Although our method of simple multi-omics analysis and integration suggested some of the possible targets related to lung adenocarcinoma, there are still limitations for this experiment. In terms of data, the recorded data sets are identified through CBioPortal by searching “tcga luad”. Therefore, the experimental autonomy is relatively low since we didn’t collect the data by ourselves. In addtion, the accuracy of this dataset cannot be monitored, this leads to a problem since the data collecting process is sophisticated. Firstly, the researchers need to collect lung tissue from a lung adenocarcinoma patient (disease group), and the lung tissue from health person (control group). Then, the samples need to be chopped and grined, so the DNA and RNA can be extracted. After extraction, sequencing is done to DNA RNA and proteins, which leads to analysis of the data. By using instruments, the up regulation or down regulation of each patient’s DNA, RNA and protein can be clearly displayed, and this forms the data set. As described, each step has a high experimental error rate. Therefore, if this ready-made data is used, the accuracy of the experiment cannot be confirmed.

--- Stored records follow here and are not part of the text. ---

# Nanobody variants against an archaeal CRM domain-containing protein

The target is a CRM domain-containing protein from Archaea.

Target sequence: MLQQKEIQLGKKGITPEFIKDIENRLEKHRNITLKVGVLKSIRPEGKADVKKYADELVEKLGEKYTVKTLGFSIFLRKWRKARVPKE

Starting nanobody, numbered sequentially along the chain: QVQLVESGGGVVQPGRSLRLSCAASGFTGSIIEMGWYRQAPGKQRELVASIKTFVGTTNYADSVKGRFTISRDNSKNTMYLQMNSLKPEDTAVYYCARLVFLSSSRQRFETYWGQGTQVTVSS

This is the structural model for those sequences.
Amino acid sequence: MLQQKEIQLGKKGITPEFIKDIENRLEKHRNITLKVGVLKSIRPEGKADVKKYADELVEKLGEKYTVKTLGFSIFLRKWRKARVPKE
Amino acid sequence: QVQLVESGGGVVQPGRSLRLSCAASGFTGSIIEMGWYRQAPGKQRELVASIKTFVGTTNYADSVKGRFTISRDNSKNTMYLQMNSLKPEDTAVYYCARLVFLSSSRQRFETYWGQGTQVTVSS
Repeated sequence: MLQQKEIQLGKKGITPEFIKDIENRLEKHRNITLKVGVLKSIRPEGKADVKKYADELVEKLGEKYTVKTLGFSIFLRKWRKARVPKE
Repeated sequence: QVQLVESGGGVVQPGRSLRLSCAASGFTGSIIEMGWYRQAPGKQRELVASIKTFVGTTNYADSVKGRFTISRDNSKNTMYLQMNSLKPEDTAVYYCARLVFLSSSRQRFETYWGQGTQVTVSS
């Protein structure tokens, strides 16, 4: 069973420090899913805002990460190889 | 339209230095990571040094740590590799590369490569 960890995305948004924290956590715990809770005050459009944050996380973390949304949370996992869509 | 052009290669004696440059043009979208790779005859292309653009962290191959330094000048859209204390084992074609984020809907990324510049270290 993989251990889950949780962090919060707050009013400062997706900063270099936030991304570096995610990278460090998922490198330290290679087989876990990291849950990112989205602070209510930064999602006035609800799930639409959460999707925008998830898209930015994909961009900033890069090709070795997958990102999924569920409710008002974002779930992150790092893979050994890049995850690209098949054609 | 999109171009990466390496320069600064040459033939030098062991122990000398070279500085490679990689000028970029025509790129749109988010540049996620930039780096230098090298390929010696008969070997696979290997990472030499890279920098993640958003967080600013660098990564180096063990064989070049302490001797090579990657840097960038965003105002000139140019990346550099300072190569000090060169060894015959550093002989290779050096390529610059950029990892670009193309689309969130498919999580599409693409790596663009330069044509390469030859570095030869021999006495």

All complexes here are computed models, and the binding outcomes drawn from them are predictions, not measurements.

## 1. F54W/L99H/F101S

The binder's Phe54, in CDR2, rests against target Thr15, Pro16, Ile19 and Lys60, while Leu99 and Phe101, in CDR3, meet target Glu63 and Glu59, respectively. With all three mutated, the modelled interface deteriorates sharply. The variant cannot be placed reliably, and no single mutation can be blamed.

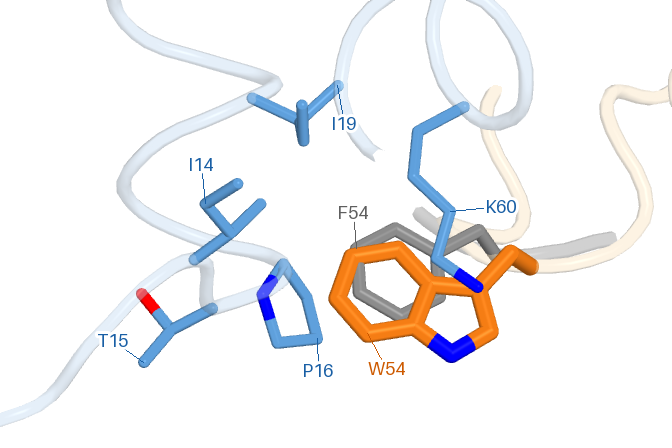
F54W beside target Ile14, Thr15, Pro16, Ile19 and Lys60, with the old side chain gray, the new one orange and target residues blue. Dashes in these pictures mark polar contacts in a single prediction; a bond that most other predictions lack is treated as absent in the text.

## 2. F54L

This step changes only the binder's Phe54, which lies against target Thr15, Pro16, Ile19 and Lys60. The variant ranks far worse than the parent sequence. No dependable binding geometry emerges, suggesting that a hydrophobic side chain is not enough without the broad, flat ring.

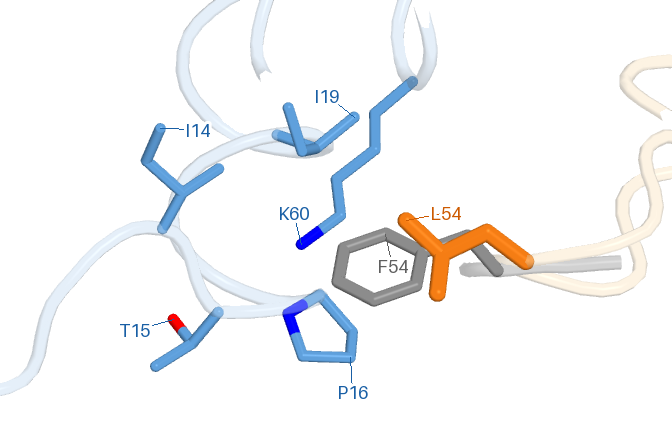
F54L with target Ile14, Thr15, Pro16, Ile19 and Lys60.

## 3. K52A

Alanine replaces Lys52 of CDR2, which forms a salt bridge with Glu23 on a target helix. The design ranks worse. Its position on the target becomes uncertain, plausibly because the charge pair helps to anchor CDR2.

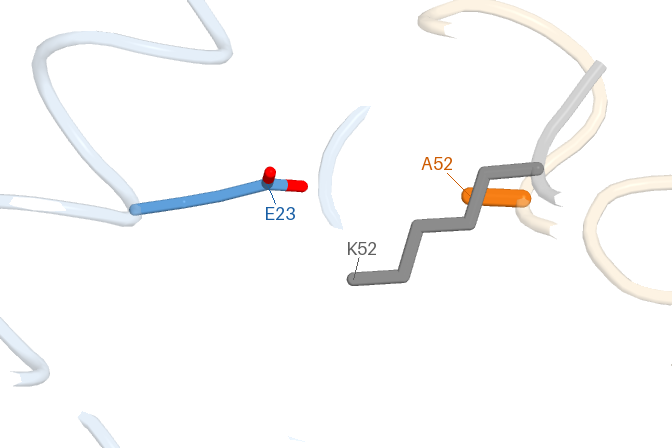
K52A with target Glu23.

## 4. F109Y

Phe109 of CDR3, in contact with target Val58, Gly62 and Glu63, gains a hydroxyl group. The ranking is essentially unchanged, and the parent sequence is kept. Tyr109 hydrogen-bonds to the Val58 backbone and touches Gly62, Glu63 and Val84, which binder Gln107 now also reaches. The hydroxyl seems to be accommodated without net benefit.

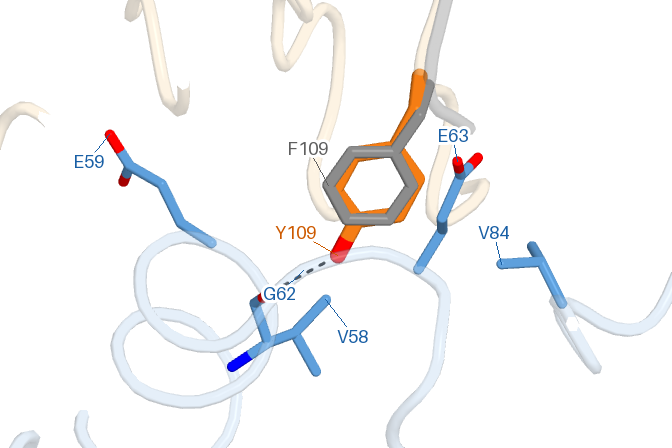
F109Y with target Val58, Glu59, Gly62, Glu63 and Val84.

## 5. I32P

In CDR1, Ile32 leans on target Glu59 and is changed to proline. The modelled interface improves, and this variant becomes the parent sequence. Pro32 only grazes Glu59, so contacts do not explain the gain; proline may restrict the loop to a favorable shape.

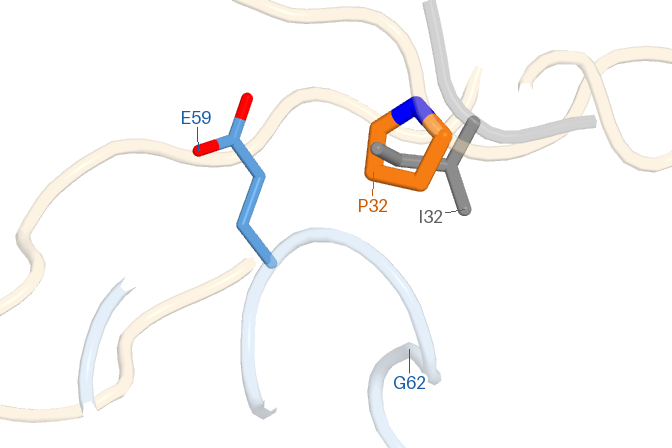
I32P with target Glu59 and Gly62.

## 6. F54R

Despite the of the limitation in data accuracy, using Multi Omics approach to analyse the data to detect the possible targets is still a very promising research direction while both results from our method included found targets of lung adenocarcinoma, which proved our method to be effective. This could offer an idea and enlightment for of analysis of future researches on the same topic. In the future, more and more people will get cancer in their early age, because this is already a global trend. Therefore, the demand of developing more targeted drugs to cope with this trend will increase as well. Moreover, targeted therapy can precisely attack on cancer cells, meanwhile having damage to normal civillians cells in patient’s body. Thus, this therapy for cancer will definitely be more of a treatment option compared to other conventional therapy (e.g chemotherapy), which proved the importance of the analysis of targets for lung adenocarcinoma using our method of multi-omics and bioinformatics.

5. Conclusion

In a nutshell, we designed a possible approach to filter and locate targets for lung adenocarcinoma treatments and validated it’s functionality by proving that it is capable of finding possible genes interacting with cancer cells. We integrated the RNA expression with the protein expression level, and calculated z-score averages from data provided from a third party site after modelled into a normal distribution. Then we ranked RNA and gene expression in individuals and all luad patients as a whole to uncover possible target genes responsible or related to lung adenocarcinoma. The fact that we have discovered identified genes from our method proved that the method is completely practical, feasible and is able to provide useful information and shed light on future cancer research using bioinformatics. In addition, the coding in this method is not exclusive, which could be altered flexibly according to the demand of the researchers, as long as the central thesis is clear.